Di antara ulama besar Islam di zaman tabiin yang berdomisili di Mekah adalah Abu Muhammad Atha bin Aslam Abu Rabah yang terkenal dengan sebutan Atha bin Abi Rabah. Di antara bukti ketinggian ilmu Atha adalah pujian Ibnu Umar untuk beliau. Dari Amr bin Said dari ibunya, sang ibu bertutur bahwa ketika Ibnu Umar tiba di Mekah para penduduk Mekah tanya-tanya soal agama kepada beliau. Mendapati fenomena tersebut Ibnu Umar mengatakan, Wahai penduduk Mekah mengapa kalian berkumpul menanyaiku padahal di tengah-tengah kalian terdapat Atha bin Abi Rabah. (Shifat ash Shafwah, jilid 2, hal. 211).

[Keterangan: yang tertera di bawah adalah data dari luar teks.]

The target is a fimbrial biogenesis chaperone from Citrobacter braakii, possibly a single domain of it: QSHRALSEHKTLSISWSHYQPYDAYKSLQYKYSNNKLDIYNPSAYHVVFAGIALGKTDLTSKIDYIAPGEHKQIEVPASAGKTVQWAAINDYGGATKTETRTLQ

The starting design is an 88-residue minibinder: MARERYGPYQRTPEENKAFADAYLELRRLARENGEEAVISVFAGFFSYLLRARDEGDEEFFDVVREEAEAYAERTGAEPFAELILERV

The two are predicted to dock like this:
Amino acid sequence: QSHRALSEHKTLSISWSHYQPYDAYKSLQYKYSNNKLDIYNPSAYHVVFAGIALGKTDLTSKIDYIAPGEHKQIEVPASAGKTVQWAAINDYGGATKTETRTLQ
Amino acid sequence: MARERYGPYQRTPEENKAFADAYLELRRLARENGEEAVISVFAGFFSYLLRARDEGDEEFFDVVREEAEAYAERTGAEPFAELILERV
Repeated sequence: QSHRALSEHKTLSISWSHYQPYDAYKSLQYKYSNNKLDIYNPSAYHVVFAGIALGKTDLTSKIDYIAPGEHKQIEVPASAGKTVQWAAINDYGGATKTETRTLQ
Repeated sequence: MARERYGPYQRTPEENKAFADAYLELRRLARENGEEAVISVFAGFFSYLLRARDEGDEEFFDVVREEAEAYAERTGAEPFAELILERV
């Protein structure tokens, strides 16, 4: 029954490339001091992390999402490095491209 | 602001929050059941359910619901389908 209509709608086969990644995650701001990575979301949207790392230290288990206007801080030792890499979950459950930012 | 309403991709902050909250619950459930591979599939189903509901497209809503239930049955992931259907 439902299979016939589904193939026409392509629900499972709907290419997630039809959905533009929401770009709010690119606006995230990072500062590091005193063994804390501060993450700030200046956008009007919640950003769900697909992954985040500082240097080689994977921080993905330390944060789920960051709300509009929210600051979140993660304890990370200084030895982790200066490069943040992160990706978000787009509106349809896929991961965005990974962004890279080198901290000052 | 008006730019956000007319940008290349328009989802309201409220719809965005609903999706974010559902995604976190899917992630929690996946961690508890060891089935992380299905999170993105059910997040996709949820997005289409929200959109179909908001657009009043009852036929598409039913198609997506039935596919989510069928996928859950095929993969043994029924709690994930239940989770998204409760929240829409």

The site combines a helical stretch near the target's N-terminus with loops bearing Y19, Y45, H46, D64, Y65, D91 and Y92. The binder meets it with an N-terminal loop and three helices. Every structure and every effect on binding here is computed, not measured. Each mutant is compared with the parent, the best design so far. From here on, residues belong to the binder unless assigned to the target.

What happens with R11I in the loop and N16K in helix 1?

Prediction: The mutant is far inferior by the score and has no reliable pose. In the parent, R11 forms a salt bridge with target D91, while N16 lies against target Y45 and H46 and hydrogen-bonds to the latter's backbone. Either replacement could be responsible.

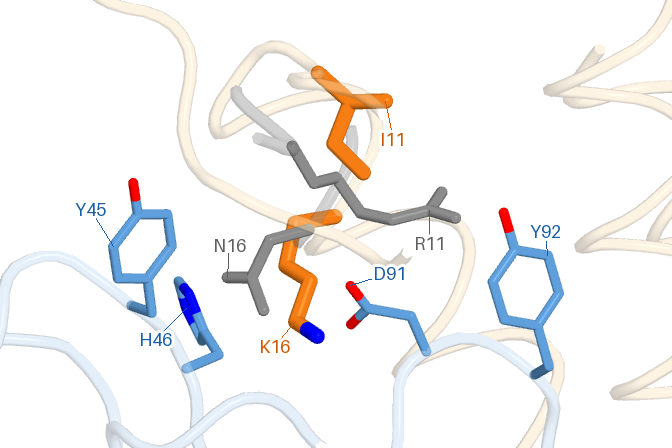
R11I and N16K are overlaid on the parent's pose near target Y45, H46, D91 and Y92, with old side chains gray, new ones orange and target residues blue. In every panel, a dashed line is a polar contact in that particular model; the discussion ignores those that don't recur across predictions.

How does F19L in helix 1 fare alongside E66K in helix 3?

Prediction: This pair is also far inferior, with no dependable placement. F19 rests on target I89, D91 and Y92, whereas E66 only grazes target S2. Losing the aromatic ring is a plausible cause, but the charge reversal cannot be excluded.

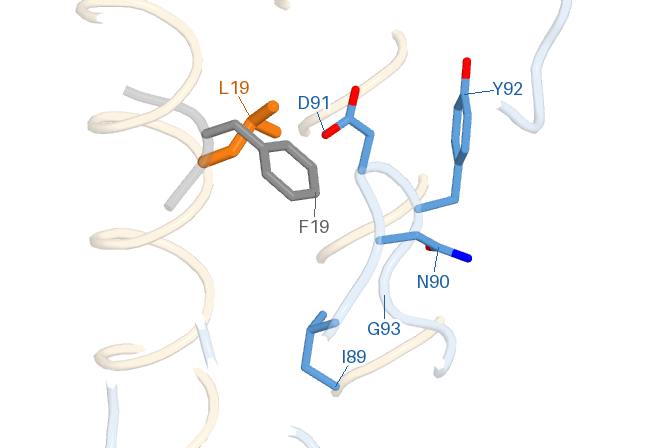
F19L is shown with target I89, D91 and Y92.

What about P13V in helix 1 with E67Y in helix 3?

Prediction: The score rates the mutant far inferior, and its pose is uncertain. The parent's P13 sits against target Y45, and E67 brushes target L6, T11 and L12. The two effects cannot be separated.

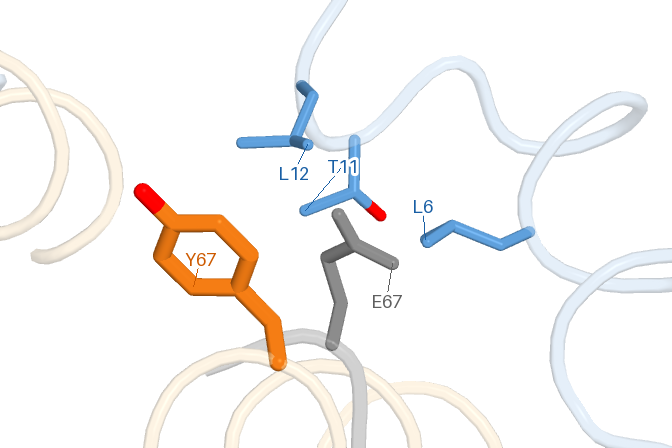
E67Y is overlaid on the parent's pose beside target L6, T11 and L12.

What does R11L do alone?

Diantara sisi menarik dari hidup beliau adalah kisah berikut ini,

Dari Ibrahim bin Ishaq Al Harbi, beliau bercerita bahwa Atha adalah budak berkulit hitam yang dimiliki oleh seorang perempuan dari penduduk Mekah. Di samping berkulit hitam, Atha adalah seorang yang sangat pesek sehingga digambarkan bahwa hidung Atha itu hanya seakan-akan biji kacang yang ada di wajahnya. Suatu hari Khalifah ketika itu yang bernama Sulaiman bin Abdul Malik datang menemui Atha bersama kedua anaknya. Mereka bertiga duduk di dekat Atha yang saat itu sedang mengerjakan salat sunah di masjid. Setelah beliau menyelesaikan salatnya beliau memalingkan muka dari mereka bertiga. Mereka bertiga tidak henti-henti bertanya tentang berbagai hukum mengenai ibadah haji dan Atha menjawab pertanyaan mereka sambil membelakangi mereka. Setelah selesai bertanya di jalan pulang Khalifah Sulaiman berkata kepada kedua anaknya, Wahai kedua anakku, janganlah kalian kendor dalam belajar agama karena aku tidak akan melupakan kehinaan kita di hadapan budak hitam ini. (Shifat Ash Shafwah, jilid 2, hal. 211).

Ada beberapa petikan pelajaran yang bisa kita ambil dari kisah di atas:

1). Ilmu itu didatangi bukan mendatangi. Lihatlah bagaimana seorang khalifah mendatangi seorang ulama untuk bertanya tentang masalah agama.

Dari Abul Qasim At Tafakur, aku mendengar Abu Ali al Hasan bin Ali bin Bundar Al Zanjani bercerita bahwa Khalifah Harun Ar Rasyid mengutus seseorang kepada Imam Malik bin Anas agar beliau berkenan datang ke istana supaya dua anak Harun Ar Rasyid yaitu Amin dan Makmun bisa belajar agama langsung kepada Imam Malik. Imam Malik menolak permintaan Khalifah Harun Ar Rasyid dan mengatakan, Ilmu agama itu didatangi bukan mendatangi.

Untuk kedua kalinya Khalifah Harun Ar Rasyid mengutus utusan yang membawa pesan sang khalifah, Kukirimkan kedua anakku agar bisa belajar agama bersama muridmuridmu. Respon balik Imam Malik, Silahkan dengan syarat keduanya tidak boleh melangkahi pundak supaya bisa duduk di depan dan keduanya duduk di mana ada tempat yang longgar saat pengajian. Akhirnya kedua putra khalifah tersebut hadir dengan memenuhi persyaratan yang ditetapkan oleh Imam Malik. (Mukhtashar Tarikh Dimasyq, hal. 3769, Syamilah).